## AIM OF THE TASK
If an entry holds a picture, drop the picture and restate the rest word for word.
-- -- --
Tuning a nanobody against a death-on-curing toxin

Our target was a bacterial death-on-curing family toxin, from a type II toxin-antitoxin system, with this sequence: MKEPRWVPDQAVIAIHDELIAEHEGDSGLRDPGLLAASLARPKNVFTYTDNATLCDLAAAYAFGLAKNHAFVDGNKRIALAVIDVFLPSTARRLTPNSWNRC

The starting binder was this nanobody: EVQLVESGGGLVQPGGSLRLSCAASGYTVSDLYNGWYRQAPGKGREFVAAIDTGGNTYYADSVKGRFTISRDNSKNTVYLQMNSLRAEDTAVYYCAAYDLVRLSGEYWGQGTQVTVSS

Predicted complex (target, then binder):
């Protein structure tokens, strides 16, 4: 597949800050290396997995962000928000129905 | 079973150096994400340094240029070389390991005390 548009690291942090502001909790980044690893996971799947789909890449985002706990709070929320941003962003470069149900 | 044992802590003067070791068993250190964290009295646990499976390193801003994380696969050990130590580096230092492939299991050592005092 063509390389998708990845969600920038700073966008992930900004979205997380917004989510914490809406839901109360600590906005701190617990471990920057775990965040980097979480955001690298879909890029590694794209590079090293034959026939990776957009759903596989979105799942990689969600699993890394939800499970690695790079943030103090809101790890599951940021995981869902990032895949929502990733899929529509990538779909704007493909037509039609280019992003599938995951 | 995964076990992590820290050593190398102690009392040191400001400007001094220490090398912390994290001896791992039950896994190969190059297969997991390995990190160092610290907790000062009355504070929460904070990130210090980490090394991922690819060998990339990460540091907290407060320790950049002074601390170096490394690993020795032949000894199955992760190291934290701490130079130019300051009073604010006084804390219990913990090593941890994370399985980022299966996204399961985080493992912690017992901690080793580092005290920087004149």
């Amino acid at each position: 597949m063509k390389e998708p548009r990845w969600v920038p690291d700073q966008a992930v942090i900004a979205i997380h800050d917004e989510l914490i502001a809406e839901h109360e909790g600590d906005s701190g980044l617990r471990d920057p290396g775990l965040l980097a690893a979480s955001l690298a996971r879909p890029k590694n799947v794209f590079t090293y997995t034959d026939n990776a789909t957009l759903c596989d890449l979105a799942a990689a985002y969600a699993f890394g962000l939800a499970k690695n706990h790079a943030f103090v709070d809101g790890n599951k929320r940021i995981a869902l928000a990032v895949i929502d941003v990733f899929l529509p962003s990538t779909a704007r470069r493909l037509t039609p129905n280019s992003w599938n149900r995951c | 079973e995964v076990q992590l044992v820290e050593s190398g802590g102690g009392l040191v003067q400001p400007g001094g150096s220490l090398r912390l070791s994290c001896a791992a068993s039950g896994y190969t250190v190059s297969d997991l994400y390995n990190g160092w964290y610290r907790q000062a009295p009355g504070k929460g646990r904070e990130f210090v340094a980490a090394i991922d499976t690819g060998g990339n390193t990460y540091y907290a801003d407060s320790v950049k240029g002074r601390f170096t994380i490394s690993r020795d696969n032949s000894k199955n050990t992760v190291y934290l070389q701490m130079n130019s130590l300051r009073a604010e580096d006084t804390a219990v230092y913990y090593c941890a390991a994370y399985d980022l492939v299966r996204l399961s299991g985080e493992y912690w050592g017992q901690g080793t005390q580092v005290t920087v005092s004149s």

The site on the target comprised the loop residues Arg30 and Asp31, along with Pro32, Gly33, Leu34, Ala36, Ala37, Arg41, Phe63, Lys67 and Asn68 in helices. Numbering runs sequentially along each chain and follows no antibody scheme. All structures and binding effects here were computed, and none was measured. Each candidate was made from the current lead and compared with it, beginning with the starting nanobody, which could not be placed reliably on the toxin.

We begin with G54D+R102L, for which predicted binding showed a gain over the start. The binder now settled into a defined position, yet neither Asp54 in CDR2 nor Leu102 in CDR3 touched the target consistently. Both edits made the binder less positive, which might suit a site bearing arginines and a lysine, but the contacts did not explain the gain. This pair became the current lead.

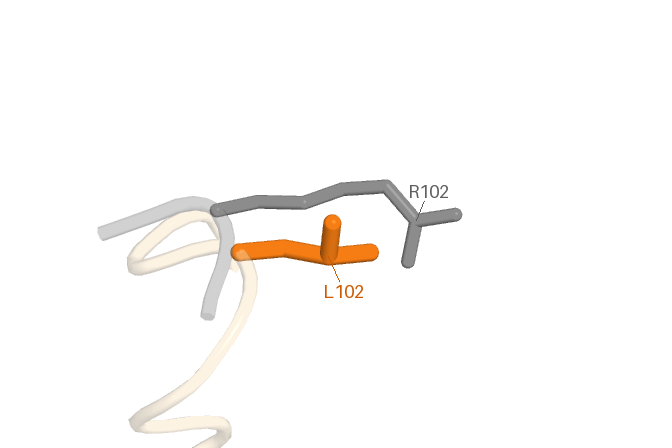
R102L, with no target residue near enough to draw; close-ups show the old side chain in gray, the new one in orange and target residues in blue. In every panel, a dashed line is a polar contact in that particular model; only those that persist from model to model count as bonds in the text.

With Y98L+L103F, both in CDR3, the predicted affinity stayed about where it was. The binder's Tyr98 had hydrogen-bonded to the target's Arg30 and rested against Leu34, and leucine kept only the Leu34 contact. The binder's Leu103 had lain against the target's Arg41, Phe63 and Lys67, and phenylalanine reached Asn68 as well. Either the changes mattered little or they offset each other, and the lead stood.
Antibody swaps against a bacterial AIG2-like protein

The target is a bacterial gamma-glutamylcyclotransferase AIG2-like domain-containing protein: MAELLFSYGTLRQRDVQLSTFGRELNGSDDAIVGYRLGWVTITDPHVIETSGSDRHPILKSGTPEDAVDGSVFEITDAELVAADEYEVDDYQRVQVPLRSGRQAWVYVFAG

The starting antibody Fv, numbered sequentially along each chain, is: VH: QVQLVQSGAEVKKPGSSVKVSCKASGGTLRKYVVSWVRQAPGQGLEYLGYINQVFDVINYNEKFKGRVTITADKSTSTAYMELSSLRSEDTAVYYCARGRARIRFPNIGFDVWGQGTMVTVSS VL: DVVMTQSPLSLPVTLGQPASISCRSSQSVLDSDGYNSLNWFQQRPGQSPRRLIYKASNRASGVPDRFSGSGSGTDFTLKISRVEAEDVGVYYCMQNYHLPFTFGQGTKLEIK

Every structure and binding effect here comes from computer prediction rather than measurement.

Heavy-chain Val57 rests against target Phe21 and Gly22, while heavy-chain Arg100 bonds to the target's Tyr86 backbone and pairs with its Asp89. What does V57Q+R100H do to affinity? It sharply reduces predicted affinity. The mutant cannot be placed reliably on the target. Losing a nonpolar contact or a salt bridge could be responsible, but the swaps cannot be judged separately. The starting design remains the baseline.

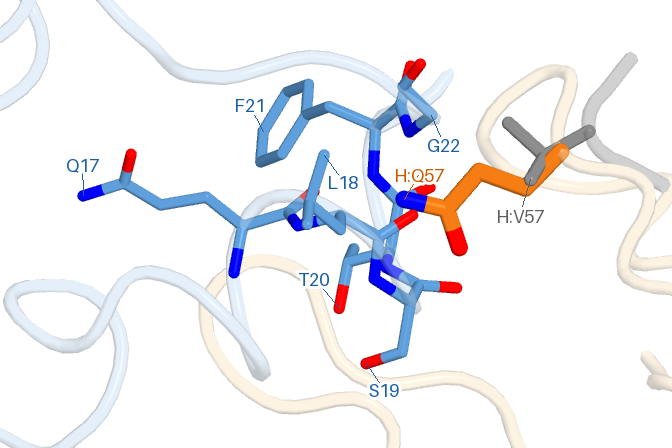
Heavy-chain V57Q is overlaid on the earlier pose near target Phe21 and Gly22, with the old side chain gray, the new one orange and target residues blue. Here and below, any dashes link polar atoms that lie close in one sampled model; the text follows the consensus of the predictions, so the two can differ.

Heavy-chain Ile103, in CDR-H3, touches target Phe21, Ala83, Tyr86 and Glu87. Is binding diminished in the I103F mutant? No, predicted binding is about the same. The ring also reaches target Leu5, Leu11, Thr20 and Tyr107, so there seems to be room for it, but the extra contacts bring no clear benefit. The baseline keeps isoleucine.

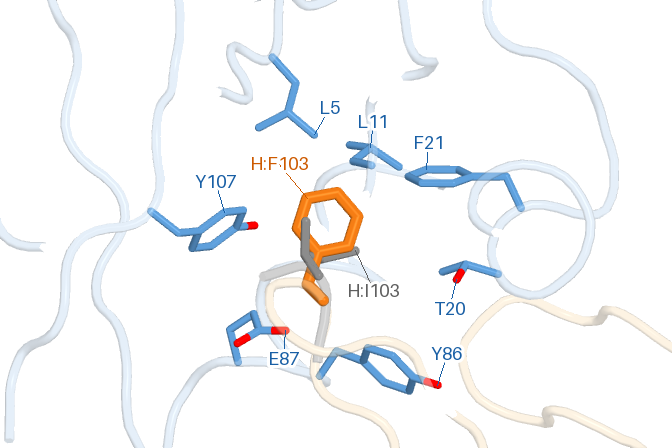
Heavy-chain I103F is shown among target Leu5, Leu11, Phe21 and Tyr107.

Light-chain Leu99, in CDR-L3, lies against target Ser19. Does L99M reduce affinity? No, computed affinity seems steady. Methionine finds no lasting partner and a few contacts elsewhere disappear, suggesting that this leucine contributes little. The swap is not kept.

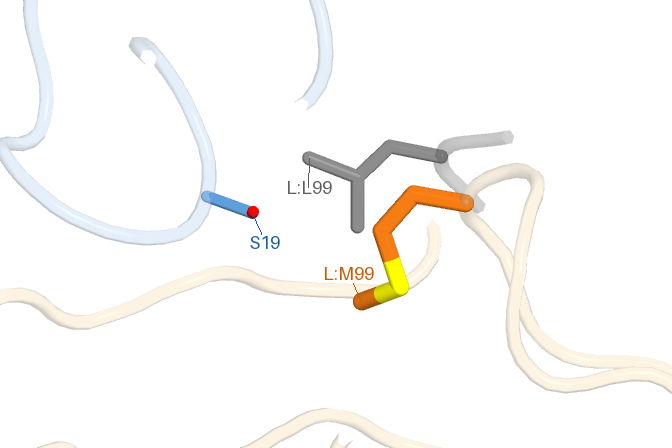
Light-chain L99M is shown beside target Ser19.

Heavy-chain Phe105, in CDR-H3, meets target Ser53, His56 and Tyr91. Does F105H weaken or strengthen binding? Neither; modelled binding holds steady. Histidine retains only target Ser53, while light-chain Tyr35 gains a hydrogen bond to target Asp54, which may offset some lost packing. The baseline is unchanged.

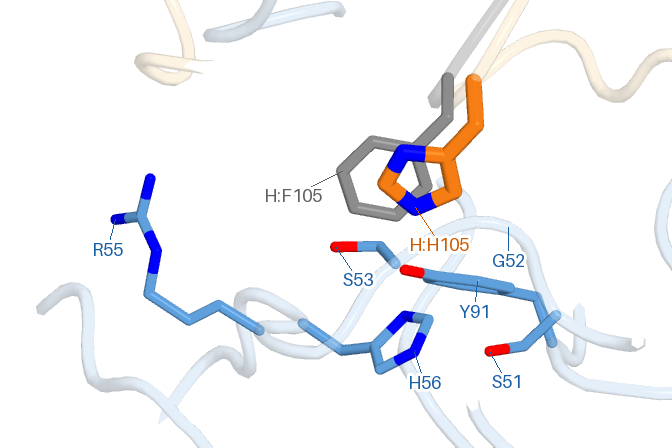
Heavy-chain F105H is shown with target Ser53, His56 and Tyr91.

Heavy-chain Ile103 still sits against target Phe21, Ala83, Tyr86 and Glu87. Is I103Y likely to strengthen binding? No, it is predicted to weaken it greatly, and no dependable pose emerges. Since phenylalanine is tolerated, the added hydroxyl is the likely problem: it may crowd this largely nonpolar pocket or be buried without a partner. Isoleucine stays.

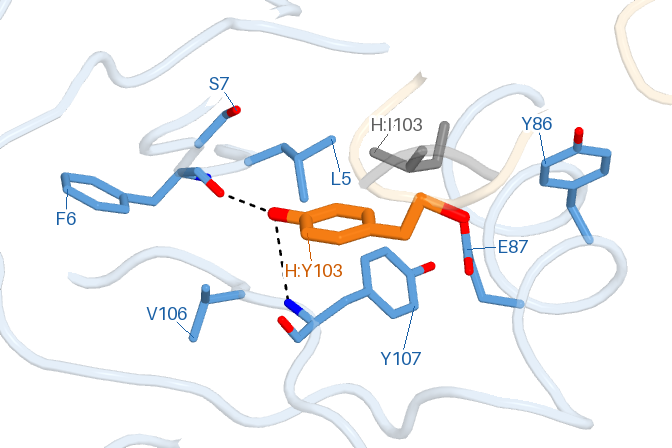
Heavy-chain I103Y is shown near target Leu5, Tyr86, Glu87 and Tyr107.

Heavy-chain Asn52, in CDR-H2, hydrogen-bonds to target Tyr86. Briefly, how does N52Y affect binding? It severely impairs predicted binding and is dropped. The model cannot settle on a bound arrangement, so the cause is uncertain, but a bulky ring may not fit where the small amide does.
-- -- --
## RESPONSE AREA
Tuning a nanobody against a death-on-curing toxin

Our target was a bacterial death-on-curing family toxin, from a type II toxin-antitoxin system, with this sequence: MKEPRWVPDQAVIAIHDELIAEHEGDSGLRDPGLLAASLARPKNVFTYTDNATLCDLAAAYAFGLAKNHAFVDGNKRIALAVIDVFLPSTARRLTPNSWNRC

The starting binder was this nanobody: EVQLVESGGGLVQPGGSLRLSCAASGYTVSDLYNGWYRQAPGKGREFVAAIDTGGNTYYADSVKGRFTISRDNSKNTVYLQMNSLRAEDTAVYYCAAYDLVRLSGEYWGQGTQVTVSS

Predicted complex (target, then binder):
């Protein structure tokens, strides 16, 4: 597949800050290396997995962000928000129905 | 079973150096994400340094240029070389390991005390 548009690291942090502001909790980044690893996971799947789909890449985002706990709070929320941003962003470069149900 | 044992802590003067070791068993250190964290009295646990499976390193801003994380696969050990130590580096230092492939299991050592005092 063509390389998708990845969600920038700073966008992930900004979205997380917004989510914490809406839901109360600590906005701190617990471990920057775990965040980097979480955001690298879909890029590694794209590079090293034959026939990776957009759903596989979105799942990689969600699993890394939800499970690695790079943030103090809101790890599951940021995981869902990032895949929502990733899929529509990538779909704007493909037509039609280019992003599938995951 | 995964076990992590820290050593190398102690009392040191400001400007001094220490090398912390994290001896791992039950896994190969190059297969997991390995990190160092610290907790000062009355504070929460904070990130210090980490090394991922690819060998990339990460540091907290407060320790950049002074601390170096490394690993020795032949000894199955992760190291934290701490130079130019300051009073604010006084804390219990913990090593941890994370399985980022299966996204399961985080493992912690017992901690080793580092005290920087004149």
């Amino acid at each position: 597949m063509k390389e998708p548009r990845w969600v920038p690291d700073q966008a992930v942090i900004a979205i997380h800050d917004e989510l914490i502001a809406e839901h109360e909790g600590d906005s701190g980044l617990r471990d920057p290396g775990l965040l980097a690893a979480s955001l690298a996971r879909p890029k590694n799947v794209f590079t090293y997995t034959d026939n990776a789909t957009l759903c596989d890449l979105a799942a990689a985002y969600a699993f890394g962000l939800a499970k690695n706990h790079a943030f103090v709070d809101g790890n599951k929320r940021i995981a869902l928000a990032v895949i929502d941003v990733f899929l529509p962003s990538t779909a704007r470069r493909l037509t039609p129905n280019s992003w599938n149900r995951c | 079973e995964v076990q992590l044992v820290e050593s190398g802590g102690g009392l040191v003067q400001p400007g001094g150096s220490l090398r912390l070791s994290c001896a791992a068993s039950g896994y190969t250190v190059s297969d997991l994400y390995n990190g160092w964290y610290r907790q000062a009295p009355g504070k929460g646990r904070e990130f210090v340094a980490a090394i991922d499976t690819g060998g990339n390193t990460y540091y907290a801003d407060s320790v950049k240029g002074r601390f170096t994380i490394s690993r020795d696969n032949s000894k199955n050990t992760v190291y934290l070389q701490m130079n130019s130590l300051r009073a604010e580096d006084t804390a219990v230092y913990y090593c941890a390991a994370y399985d980022l492939v299966r996204l399961s299991g985080e493992y912690w050592g017992q901690g080793t005390q580092v005290t920087v005092s004149s």

The site on the target comprised the loop residues Arg30 and Asp31, along with Pro32, Gly33, Leu34, Ala36, Ala37, Arg41, Phe63, Lys67 and Asn68 in helices. Numbering runs sequentially along each chain and follows no antibody scheme. All structures and binding effects here were computed, and none was measured. Each candidate was made from the current lead and compared with it, beginning with the starting nanobody, which could not be placed reliably on the toxin.

We begin with G54D+R102L, for which predicted binding showed a gain over the start. The binder now settled into a defined position, yet neither Asp54 in CDR2 nor Leu102 in CDR3 touched the target consistently. Both edits made the binder less positive, which might suit a site bearing arginines and a lysine, but the contacts did not explain the gain. This pair became the current lead.

R102L, with no target residue near enough to draw; close-ups show the old side chain in gray, the new one in orange and target residues in blue. In every panel, a dashed line is a polar contact in that particular model; only those that persist from model to model count as bonds in the text.

With Y98L+L103F, both in CDR3, the predicted affinity stayed about where it was. The binder's Tyr98 had hydrogen-bonded to the target's Arg30 and rested against Leu34, and leucine kept only the Leu34 contact. The binder's Leu103 had lain against the target's Arg41, Phe63 and Lys67, and phenylalanine reached Asn68 as well. Either the changes mattered little or they offset each other, and the lead stood.
Antibody swaps against a bacterial AIG2-like protein

The target is a bacterial gamma-glutamylcyclotransferase AIG2-like domain-containing protein: MAELLFSYGTLRQRDVQLSTFGRELNGSDDAIVGYRLGWVTITDPHVIETSGSDRHPILKSGTPEDAVDGSVFEITDAELVAADEYEVDDYQRVQVPLRSGRQAWVYVFAG

The starting antibody Fv, numbered sequentially along each chain, is: VH: QVQLVQSGAEVKKPGSSVKVSCKASGGTLRKYVVSWVRQAPGQGLEYLGYINQVFDVINYNEKFKGRVTITADKSTSTAYMELSSLRSEDTAVYYCARGRARIRFPNIGFDVWGQGTMVTVSS VL: DVVMTQSPLSLPVTLGQPASISCRSSQSVLDSDGYNSLNWFQQRPGQSPRRLIYKASNRASGVPDRFSGSGSGTDFTLKISRVEAEDVGVYYCMQNYHLPFTFGQGTKLEIK

Every structure and binding effect here comes from computer prediction rather than measurement.

Heavy-chain Val57 rests against target Phe21 and Gly22, while heavy-chain Arg100 bonds to the target's Tyr86 backbone and pairs with its Asp89. What does V57Q+R100H do to affinity? It sharply reduces predicted affinity. The mutant cannot be placed reliably on the target. Losing a nonpolar contact or a salt bridge could be responsible, but the swaps cannot be judged separately. The starting design remains the baseline.

Heavy-chain V57Q is overlaid on the earlier pose near target Phe21 and Gly22, with the old side chain gray, the new one orange and target residues blue. Here and below, any dashes link polar atoms that lie close in one sampled model; the text follows the consensus of the predictions, so the two can differ.

Heavy-chain Ile103, in CDR-H3, touches target Phe21, Ala83, Tyr86 and Glu87. Is binding diminished in the I103F mutant? No, predicted binding is about the same. The ring also reaches target Leu5, Leu11, Thr20 and Tyr107, so there seems to be room for it, but the extra contacts bring no clear benefit. The baseline keeps isoleucine.

Heavy-chain I103F is shown among target Leu5, Leu11, Phe21 and Tyr107.

Light-chain Leu99, in CDR-L3, lies against target Ser19. Does L99M reduce affinity? No, computed affinity seems steady. Methionine finds no lasting partner and a few contacts elsewhere disappear, suggesting that this leucine contributes little. The swap is not kept.

Light-chain L99M is shown beside target Ser19.

Heavy-chain Phe105, in CDR-H3, meets target Ser53, His56 and Tyr91. Does F105H weaken or strengthen binding? Neither; modelled binding holds steady. Histidine retains only target Ser53, while light-chain Tyr35 gains a hydrogen bond to target Asp54, which may offset some lost packing. The baseline is unchanged.

Heavy-chain F105H is shown with target Ser53, His56 and Tyr91.

Heavy-chain Ile103 still sits against target Phe21, Ala83, Tyr86 and Glu87. Is I103Y likely to strengthen binding? No, it is predicted to weaken it greatly, and no dependable pose emerges. Since phenylalanine is tolerated, the added hydroxyl is the likely problem: it may crowd this largely nonpolar pocket or be buried without a partner. Isoleucine stays.

Heavy-chain I103Y is shown near target Leu5, Tyr86, Glu87 and Tyr107.

Heavy-chain Asn52, in CDR-H2, hydrogen-bonds to target Tyr86. Briefly, how does N52Y affect binding? It severely impairs predicted binding and is dropped. The model cannot settle on a bound arrangement, so the cause is uncertain, but a bulky ring may not fit where the small amide does.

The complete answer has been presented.